Israeli-American and Canadian cellist and music producer (born 1970)

Matt Haimovitz (מאט חיימוביץ; born December 3, 1970) is a cellist based in the United States and Canada. Born in Israel, he grew up in the US from the age of five. He plays mainly a cello made by Matteo Goffriller in 1710.

==Family, musical education and early career==
Matt Haimovitz was born in the Israeli town of Bat Yam as son of Meir and Marlena Haimovitz, a Jewish couple who moved to Israel from Romania. When he was 5 years old, the family settled in Palo Alto, California.

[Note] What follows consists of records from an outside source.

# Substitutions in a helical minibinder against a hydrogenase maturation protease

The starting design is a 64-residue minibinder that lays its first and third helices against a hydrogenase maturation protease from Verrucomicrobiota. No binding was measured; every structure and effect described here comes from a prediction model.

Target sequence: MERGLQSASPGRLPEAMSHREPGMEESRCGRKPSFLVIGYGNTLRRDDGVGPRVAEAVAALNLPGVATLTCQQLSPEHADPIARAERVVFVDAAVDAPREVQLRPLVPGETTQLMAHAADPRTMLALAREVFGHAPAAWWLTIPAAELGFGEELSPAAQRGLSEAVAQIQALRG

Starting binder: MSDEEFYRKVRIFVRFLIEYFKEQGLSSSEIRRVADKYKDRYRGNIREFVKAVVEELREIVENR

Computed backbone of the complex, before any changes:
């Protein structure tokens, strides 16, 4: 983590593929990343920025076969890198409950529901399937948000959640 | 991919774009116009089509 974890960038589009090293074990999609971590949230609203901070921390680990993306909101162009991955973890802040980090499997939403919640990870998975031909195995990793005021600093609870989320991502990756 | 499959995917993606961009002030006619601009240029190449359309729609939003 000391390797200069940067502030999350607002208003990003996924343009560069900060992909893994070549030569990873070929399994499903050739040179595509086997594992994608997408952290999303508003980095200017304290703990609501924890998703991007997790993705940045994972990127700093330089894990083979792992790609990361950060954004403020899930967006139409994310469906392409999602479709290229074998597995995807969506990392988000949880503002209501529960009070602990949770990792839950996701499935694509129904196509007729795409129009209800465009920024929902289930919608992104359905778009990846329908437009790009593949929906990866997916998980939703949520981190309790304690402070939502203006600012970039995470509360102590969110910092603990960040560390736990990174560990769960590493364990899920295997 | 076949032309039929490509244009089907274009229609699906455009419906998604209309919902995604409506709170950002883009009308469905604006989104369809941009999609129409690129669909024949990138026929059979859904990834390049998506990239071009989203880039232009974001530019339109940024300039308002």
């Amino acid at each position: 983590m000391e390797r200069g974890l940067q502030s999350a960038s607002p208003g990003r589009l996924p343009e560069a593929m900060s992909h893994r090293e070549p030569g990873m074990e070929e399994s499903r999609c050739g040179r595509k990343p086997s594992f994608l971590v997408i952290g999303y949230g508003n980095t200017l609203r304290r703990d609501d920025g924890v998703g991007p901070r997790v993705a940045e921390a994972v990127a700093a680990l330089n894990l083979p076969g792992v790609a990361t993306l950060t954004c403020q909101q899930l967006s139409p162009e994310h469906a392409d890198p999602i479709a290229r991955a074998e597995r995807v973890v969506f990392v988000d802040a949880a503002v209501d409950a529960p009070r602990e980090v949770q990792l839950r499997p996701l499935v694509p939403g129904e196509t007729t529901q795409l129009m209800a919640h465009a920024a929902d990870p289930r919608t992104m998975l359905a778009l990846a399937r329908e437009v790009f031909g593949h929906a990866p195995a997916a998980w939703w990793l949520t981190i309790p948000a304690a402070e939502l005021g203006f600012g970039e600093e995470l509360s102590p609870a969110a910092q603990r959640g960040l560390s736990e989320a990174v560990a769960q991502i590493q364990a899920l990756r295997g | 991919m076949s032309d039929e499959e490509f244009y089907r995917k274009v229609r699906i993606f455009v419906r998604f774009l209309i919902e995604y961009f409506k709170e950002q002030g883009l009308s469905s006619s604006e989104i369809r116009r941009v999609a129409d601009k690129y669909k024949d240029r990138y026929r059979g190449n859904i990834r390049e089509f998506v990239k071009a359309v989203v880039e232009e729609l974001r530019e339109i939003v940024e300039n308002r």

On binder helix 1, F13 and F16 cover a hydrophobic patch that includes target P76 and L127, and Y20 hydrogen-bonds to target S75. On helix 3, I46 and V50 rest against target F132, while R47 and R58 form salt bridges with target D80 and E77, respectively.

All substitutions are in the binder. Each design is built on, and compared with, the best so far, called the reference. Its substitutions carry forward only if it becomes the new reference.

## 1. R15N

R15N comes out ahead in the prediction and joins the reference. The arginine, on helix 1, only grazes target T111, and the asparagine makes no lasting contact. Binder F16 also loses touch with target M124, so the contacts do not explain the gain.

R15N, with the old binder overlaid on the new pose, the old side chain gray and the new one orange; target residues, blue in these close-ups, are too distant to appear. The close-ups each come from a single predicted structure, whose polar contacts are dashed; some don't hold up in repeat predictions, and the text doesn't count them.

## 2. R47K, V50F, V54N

Haimovitz began to study the cello at the age of seven with Irene Sharp in California. At the age of nine, he switched teachers to Gábor Reitő. When Haimovitz was twelve years old, Itzhak Perlman, who was impressed by his performances at a music camp in Santa Barbara, introduced him to Leonard Rose. In order for him to study with Rose at the Juilliard School, his family moved to New York in 1983. Haimovitz attended high school at Collegiate School (New York City) on the Upper West Side. Rose described Haimovitz as "probably the greatest talent I have ever taught", praising his "ravishingly beautiful tone" and "unusual sense of style and musical sensitivity".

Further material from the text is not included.